## Exercise objective
Transcribe exactly the lines that fall between the one holding "# Mutating a" and the one holding "The predicted pose", inclusive, from the entries below.

───── Data for review

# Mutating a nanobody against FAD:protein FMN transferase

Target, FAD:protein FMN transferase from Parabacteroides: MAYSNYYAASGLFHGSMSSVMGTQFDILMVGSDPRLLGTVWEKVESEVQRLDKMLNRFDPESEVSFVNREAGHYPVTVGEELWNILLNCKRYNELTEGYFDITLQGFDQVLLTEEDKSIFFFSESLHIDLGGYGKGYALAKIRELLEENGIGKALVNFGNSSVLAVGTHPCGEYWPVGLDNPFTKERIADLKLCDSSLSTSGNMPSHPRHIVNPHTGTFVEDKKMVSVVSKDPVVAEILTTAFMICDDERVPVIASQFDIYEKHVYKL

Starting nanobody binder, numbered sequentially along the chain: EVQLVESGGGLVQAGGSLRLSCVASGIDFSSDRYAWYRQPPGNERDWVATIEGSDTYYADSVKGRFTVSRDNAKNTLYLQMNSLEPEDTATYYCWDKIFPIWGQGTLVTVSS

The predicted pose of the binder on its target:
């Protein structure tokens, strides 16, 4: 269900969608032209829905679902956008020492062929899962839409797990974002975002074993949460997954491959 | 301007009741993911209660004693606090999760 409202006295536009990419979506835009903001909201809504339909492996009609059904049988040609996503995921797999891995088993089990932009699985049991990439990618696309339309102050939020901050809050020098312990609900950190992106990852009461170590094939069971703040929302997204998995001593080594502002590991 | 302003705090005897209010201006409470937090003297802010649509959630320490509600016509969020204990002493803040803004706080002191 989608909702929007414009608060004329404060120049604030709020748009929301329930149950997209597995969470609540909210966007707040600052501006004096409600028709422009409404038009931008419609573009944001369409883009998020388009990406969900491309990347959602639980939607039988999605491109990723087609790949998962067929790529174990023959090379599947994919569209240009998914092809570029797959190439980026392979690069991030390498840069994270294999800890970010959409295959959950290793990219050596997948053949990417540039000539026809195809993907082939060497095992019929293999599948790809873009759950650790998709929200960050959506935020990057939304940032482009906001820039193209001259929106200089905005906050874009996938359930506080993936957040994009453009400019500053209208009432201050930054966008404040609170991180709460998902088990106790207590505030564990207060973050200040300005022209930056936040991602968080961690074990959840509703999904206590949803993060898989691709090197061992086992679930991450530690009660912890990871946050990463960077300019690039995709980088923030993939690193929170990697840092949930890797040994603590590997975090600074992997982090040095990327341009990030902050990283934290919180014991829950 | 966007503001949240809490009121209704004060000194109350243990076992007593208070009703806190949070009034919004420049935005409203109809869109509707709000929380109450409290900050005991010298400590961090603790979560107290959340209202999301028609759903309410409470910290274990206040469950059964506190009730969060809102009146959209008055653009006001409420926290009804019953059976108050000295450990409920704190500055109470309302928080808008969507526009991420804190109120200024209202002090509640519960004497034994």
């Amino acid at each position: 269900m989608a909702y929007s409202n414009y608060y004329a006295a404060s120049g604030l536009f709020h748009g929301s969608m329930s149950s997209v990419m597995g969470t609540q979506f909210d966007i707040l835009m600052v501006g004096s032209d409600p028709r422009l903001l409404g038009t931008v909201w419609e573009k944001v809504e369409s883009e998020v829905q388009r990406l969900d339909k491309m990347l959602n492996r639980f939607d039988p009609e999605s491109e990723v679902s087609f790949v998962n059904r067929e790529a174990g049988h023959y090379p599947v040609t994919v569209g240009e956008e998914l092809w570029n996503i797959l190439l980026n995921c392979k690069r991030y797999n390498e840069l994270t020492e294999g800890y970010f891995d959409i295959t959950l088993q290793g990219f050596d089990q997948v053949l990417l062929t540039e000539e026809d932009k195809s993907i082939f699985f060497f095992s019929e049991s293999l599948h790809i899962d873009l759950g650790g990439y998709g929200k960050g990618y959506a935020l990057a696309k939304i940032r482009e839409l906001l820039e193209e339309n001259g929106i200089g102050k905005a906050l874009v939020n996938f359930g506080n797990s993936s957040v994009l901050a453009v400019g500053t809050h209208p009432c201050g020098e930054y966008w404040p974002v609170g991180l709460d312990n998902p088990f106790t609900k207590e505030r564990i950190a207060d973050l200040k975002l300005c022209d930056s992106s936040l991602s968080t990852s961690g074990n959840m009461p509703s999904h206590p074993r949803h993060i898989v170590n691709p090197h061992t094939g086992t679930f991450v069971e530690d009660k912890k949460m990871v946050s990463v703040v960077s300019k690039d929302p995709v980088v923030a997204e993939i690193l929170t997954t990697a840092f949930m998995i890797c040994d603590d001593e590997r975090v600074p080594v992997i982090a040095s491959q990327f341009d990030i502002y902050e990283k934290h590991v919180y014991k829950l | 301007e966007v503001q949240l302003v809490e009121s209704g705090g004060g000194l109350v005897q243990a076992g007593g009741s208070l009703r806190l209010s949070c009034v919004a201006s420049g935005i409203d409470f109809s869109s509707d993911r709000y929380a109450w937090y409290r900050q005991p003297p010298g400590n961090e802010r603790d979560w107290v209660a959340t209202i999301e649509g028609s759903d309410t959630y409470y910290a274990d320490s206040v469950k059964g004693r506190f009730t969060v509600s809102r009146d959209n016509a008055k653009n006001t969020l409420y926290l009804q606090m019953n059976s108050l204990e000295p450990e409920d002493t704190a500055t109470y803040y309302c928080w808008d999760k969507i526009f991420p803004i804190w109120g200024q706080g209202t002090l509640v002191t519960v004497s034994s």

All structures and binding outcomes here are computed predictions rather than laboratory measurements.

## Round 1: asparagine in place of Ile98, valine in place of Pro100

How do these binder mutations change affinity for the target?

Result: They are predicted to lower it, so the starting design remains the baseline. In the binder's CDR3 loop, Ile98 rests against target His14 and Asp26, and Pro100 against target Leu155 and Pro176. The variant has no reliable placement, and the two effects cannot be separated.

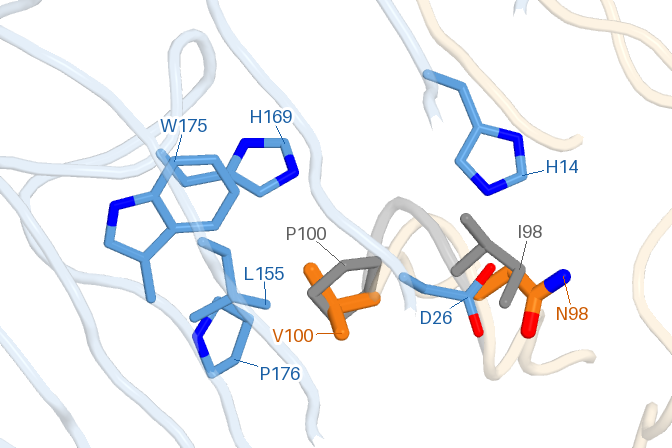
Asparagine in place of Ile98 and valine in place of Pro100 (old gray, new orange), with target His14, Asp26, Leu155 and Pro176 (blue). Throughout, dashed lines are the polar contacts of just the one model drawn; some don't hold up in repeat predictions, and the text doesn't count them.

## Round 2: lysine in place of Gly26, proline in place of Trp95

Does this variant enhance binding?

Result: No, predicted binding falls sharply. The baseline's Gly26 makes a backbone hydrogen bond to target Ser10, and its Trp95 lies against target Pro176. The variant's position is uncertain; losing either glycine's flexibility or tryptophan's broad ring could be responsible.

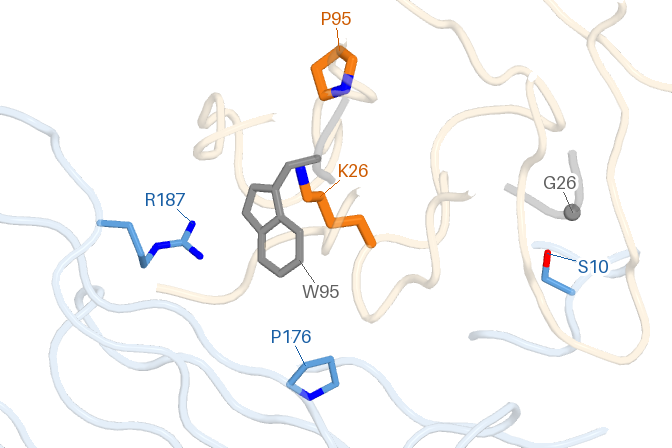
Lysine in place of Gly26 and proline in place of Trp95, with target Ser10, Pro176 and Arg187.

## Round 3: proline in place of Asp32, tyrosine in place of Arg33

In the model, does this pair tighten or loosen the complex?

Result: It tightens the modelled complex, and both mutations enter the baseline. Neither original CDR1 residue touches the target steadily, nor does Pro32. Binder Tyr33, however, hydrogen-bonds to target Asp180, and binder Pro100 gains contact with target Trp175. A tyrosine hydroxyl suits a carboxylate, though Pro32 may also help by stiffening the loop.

──────────
───── Data for review

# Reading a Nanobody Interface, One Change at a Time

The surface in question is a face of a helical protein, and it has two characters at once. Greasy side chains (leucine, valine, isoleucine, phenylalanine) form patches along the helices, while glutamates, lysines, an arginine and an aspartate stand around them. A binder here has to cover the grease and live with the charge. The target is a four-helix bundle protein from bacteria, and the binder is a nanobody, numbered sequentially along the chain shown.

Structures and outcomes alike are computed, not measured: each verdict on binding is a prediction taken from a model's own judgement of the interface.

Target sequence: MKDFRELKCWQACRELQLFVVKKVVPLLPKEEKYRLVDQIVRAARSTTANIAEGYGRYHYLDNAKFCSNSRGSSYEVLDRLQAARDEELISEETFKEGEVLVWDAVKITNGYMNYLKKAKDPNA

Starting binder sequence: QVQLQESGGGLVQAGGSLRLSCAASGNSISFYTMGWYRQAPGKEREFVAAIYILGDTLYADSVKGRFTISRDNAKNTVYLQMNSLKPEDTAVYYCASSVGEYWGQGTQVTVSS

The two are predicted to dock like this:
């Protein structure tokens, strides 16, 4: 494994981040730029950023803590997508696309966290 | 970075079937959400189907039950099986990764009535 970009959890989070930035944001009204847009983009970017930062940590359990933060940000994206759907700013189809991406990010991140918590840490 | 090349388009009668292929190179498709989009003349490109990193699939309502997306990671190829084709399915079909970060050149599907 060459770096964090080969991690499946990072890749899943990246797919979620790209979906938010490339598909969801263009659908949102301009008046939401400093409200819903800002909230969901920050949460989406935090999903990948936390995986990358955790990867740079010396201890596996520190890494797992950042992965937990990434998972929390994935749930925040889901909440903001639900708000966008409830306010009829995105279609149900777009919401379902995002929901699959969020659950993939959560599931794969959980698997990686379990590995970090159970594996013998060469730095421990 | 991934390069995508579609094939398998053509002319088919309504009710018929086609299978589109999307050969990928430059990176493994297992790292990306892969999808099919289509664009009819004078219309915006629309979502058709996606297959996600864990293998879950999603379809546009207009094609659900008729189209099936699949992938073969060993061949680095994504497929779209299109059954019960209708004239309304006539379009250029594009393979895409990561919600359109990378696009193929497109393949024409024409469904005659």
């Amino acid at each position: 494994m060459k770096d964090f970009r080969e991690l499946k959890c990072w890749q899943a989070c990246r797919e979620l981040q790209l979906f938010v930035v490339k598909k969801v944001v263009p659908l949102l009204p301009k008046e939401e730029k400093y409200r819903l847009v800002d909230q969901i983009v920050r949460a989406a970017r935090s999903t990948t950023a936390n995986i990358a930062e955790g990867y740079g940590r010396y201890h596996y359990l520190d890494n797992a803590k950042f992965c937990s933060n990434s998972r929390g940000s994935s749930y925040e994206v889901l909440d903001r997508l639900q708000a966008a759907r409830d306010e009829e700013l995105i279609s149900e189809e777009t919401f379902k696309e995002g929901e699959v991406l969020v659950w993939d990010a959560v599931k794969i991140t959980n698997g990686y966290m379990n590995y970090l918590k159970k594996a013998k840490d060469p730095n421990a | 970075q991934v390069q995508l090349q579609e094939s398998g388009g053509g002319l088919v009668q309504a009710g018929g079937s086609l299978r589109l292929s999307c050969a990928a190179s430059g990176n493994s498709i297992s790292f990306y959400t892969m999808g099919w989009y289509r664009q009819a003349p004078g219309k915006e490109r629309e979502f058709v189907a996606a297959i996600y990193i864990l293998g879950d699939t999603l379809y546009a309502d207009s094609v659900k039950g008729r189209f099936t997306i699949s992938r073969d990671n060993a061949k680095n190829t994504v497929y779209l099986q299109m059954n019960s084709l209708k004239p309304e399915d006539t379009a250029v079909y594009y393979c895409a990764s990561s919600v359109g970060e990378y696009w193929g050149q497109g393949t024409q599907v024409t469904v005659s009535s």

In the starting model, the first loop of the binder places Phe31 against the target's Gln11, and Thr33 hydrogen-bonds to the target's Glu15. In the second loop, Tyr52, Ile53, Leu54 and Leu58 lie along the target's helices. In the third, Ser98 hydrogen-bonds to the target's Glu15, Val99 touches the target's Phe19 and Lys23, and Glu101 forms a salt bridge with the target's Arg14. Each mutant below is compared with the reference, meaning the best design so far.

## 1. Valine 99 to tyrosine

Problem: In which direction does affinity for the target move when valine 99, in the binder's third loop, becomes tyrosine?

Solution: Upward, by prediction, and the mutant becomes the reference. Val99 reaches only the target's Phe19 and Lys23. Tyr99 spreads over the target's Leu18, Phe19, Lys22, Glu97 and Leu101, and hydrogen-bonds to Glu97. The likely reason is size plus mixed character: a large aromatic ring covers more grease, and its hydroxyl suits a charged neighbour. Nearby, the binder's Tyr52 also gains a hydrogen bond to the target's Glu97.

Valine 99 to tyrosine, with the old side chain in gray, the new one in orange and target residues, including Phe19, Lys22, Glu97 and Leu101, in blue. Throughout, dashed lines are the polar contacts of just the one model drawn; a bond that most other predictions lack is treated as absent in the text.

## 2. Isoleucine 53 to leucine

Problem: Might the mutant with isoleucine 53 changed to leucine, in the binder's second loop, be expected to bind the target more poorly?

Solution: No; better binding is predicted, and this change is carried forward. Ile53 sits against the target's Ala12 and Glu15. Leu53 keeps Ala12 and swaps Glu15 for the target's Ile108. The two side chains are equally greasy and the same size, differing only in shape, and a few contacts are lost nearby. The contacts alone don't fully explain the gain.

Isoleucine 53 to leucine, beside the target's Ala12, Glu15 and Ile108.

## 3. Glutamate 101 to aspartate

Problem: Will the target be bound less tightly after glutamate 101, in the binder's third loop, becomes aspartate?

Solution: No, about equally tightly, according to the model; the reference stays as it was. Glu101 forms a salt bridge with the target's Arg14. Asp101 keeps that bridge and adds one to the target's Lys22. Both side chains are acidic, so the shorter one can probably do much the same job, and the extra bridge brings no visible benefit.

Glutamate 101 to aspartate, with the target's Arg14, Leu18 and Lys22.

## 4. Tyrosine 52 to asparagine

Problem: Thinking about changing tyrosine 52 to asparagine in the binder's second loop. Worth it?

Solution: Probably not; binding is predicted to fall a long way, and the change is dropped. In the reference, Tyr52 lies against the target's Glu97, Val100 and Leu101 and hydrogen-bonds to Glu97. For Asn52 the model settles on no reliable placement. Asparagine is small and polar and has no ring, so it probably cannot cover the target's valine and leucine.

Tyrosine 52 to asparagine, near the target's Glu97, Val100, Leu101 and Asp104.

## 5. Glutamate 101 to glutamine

──────────

## Solution
# Mutating a nanobody against FAD:protein FMN transferase

Target, FAD:protein FMN transferase from Parabacteroides: MAYSNYYAASGLFHGSMSSVMGTQFDILMVGSDPRLLGTVWEKVESEVQRLDKMLNRFDPESEVSFVNREAGHYPVTVGEELWNILLNCKRYNELTEGYFDITLQGFDQVLLTEEDKSIFFFSESLHIDLGGYGKGYALAKIRELLEENGIGKALVNFGNSSVLAVGTHPCGEYWPVGLDNPFTKERIADLKLCDSSLSTSGNMPSHPRHIVNPHTGTFVEDKKMVSVVSKDPVVAEILTTAFMICDDERVPVIASQFDIYEKHVYKL

Starting nanobody binder, numbered sequentially along the chain: EVQLVESGGGLVQAGGSLRLSCVASGIDFSSDRYAWYRQPPGNERDWVATIEGSDTYYADSVKGRFTVSRDNAKNTLYLQMNSLEPEDTATYYCWDKIFPIWGQGTLVTVSS

The predicted pose of the binder on its target:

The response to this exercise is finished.